With little prospect for a rate move this week, the main point of interest in this Wednesday afternoon’s outcome to the Federal Open Market Committee meeting is whether the Committee will signal any sort of lean towards a near term rate cut.
*** As we wrote last week (SGH 4/22/19, “Fed: A Pre-emptive Rate Cut Recalibration”), we believe there is a Committee minority who will be making the case for a pre-emptive rate cut as insurance against a downward drift in inflation and inflation expectations, even if growth is showing no evidence of recession or stall speed. That said, the majority Committee consensus going into this week is to maintain the “patient pause” on rates until there is clear evidence in less noisy data on the merits of a next rate move. ***
*** While we doubt Chairman Powell will close the door on a near rate cut, even if he pushes back on a White House official helpfully suggesting the “door is open,” we suspect it is probably a tad too early for a Committee rate cut consensus to come into clear view. Instead, an elevated emphasis on the downside risks in the persistence of muted inflation – “the challenge of our time” as Powell described it in March – may prove to be the most likely signaling that a near rate cut will at least be on the table through the next few FOMC meetings. ***
The opening descriptive paragraph on the economy will need to be spruced up a bit to reflect the better-looking economy and outlook, and we are assuming the patient language remains, though there is likely to be a pitch to adjust the guidance language to a more neutral phrasing.
The most important update to the statement the FOMC wordsmiths may consider is whether, and how, to tweak the inflation language to acknowledge a heightened concern over the muted inflation in the core measures and expectations. The path of least hassle is probably just to note some slippage in inflation despite the better-looking growth in the first paragraph.
But in terms of potential statement signaling we will be looking for, we wonder whether the references to “global economic and financial developments” could be adjusted or even stripped out of the patience sentence – both are less threatening than they looked in March – to leave the rates guidance more directly focused on the muted inflation concerns; that may prove to be too clever by half, or reading too much into the statement phrasing, but it would be a nuanced way to set the stage for a rate “recalibration” in a later meeting, albeit still leaving room to back away if the data should unexpectedly surprise to the upside in the coming weeks.
In the Chairman’s post-meeting press conference, we would be surprised if Powell flat out confirmed the FOMC is indeed weighing a near rate cut, or for that matter, to dismiss it out of hand. If for any other reason, we still find it hard to believe a consensus to move away from the current patience on rates “in either direction” could be crafted so quickly this week, or justified by the data quite yet.

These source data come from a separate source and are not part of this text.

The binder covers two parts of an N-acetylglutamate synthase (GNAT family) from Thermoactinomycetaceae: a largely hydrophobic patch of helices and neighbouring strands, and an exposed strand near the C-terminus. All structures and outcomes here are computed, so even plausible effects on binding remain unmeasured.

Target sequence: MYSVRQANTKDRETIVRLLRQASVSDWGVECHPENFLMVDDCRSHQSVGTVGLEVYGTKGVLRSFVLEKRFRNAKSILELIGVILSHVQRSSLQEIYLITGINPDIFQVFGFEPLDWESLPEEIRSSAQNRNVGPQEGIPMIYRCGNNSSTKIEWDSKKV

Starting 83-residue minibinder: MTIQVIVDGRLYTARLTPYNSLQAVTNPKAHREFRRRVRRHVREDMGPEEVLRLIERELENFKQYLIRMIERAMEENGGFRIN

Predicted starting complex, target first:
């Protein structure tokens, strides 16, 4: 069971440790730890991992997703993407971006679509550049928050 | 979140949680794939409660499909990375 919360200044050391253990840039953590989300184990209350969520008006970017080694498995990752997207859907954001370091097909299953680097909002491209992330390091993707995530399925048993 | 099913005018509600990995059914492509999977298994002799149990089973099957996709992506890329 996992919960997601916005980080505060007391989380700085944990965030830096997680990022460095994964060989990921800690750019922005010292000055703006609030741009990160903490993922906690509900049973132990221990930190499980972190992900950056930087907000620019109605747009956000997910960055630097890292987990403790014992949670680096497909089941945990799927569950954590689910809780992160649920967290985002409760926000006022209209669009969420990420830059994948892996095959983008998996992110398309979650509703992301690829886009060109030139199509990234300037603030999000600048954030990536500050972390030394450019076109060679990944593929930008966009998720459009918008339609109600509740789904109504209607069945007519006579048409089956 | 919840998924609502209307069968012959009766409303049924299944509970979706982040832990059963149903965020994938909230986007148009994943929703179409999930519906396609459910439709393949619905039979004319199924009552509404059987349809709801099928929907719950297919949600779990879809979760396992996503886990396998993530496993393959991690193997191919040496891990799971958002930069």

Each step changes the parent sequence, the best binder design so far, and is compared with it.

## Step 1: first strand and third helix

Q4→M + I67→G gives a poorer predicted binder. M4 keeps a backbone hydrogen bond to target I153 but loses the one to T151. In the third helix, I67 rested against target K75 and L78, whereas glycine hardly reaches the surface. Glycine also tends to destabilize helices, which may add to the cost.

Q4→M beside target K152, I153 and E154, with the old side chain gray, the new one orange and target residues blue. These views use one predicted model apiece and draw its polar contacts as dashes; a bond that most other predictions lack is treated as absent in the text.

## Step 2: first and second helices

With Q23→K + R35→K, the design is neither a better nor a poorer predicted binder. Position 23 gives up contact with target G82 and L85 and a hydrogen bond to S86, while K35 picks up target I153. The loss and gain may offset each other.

Instead, we think it more likely than not that Chairman Powell may stick to the safety of his March meeting phrasing that the Fed will be watching the data and that the next rate could be “in either direction.” Reporters will, of course, press him to lay out the conditions under which the Fed would consider a rate cut, or what the minimal threshold to a cut would be.
We suspect, on balance, the Chairman will stick to the non-committal vagueness he offered in response the same question in March. But he will certainly be given plenty of opportunity in the presser to lay out a signal-laden lean towards a potential rate cut if he confirms the FOMC will be sensitive to a low inflation “threshold” in the coming months. That, at a minimum, would make the run-up to the June meeting much more interesting.
An IOER Technical Cut
One last point we wanted to note is whether, with continued strain in the money markets, the FOMC will include a cut in the Interest on Excess Reserves on Wednesday. While the technical issue involved is a little out of our wheelhouse, to be frank, we think two considerations could limit a response this week.

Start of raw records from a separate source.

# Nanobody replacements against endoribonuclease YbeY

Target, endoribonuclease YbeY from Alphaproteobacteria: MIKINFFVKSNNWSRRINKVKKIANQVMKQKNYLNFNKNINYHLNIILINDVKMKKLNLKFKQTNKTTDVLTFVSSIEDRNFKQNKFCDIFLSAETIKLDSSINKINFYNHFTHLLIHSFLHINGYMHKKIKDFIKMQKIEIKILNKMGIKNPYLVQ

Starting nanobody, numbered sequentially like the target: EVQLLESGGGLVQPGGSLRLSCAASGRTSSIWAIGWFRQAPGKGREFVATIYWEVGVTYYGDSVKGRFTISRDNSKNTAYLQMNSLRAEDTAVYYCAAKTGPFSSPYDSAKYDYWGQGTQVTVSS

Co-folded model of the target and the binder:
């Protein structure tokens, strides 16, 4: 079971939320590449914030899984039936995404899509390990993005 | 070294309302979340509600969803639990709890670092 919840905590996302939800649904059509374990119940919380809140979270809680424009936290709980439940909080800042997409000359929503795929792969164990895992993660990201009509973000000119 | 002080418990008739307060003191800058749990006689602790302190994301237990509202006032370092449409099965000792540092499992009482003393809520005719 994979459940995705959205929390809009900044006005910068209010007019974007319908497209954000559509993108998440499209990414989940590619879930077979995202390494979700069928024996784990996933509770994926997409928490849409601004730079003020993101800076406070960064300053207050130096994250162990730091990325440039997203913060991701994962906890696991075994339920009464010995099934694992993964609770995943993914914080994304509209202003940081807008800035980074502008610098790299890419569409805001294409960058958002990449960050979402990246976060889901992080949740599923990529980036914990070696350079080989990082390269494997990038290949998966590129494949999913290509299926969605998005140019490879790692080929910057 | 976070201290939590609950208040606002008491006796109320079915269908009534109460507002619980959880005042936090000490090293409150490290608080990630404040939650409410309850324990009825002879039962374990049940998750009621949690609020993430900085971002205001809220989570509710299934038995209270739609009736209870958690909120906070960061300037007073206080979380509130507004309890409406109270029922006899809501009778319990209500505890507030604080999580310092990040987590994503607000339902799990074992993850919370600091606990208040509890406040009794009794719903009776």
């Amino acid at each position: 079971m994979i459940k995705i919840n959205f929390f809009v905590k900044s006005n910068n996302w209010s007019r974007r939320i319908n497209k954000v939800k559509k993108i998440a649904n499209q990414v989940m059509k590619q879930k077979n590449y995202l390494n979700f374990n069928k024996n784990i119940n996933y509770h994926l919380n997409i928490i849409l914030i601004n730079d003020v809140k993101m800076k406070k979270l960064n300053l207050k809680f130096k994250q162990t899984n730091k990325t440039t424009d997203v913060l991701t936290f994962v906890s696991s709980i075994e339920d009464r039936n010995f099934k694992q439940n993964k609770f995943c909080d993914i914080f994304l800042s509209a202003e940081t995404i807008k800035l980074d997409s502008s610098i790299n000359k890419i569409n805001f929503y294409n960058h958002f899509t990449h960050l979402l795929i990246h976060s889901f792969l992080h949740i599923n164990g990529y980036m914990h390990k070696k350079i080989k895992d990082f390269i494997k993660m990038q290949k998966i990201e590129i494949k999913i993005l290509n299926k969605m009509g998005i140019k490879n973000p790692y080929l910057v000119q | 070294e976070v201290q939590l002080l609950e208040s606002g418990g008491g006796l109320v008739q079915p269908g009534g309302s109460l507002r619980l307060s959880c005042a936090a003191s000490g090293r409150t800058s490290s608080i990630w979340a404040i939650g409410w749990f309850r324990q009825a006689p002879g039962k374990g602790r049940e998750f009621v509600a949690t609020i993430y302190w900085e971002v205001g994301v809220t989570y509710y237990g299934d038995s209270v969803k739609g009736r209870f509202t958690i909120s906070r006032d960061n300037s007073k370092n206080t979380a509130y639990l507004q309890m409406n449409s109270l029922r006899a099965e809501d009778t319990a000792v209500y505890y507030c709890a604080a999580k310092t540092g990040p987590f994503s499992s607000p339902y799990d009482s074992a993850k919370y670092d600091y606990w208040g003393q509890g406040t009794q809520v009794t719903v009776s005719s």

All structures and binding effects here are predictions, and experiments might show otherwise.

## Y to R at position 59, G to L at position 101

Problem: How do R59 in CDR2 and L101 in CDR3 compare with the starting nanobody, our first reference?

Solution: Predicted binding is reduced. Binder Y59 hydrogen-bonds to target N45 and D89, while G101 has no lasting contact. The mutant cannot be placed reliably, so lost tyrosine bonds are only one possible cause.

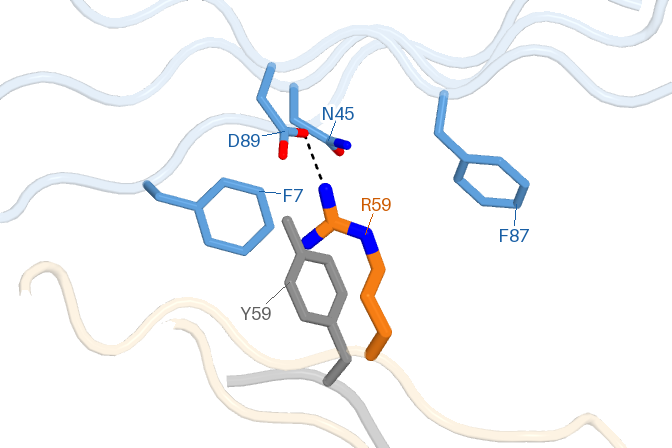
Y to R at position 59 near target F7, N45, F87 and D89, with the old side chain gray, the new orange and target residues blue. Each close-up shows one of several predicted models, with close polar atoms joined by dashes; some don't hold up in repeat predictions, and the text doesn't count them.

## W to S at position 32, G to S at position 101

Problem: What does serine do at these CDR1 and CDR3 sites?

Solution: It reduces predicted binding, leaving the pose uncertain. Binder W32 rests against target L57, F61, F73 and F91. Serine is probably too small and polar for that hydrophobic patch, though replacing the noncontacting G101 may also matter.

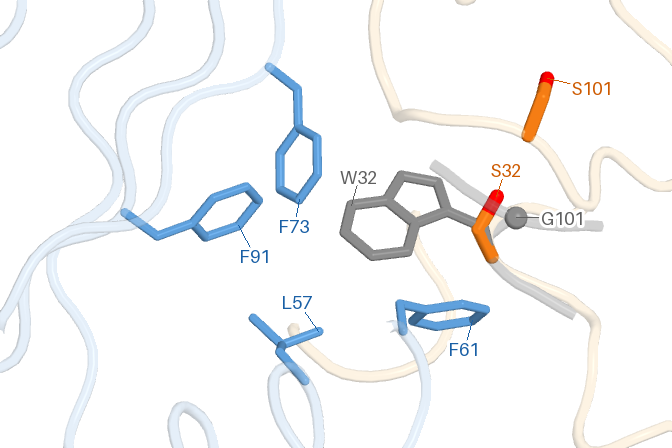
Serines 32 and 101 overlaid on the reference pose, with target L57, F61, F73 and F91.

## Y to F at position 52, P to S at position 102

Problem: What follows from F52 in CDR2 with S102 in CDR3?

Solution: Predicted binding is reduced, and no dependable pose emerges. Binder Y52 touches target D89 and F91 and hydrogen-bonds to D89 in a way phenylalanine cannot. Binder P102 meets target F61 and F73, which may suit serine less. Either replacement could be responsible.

The first is that the upward drift in the effective fed funds rate above the IOER may not be sustained, so it may be worth it to the FOMC to let things play out a bit longer to better understand the linkages in short rates.
More to the point, our sense of the FOMC’s sensitivities to messaging misfires these days would point to a more cautious decision, in which the Committee agrees to give the Open Market Desk a green light to execute the technical cut in the IOER “if needed” at an opportune moment between meetings. That might keep a technical cut away from the high media glare of a FOMC meeting when so much of the focus is on policy rate signaling.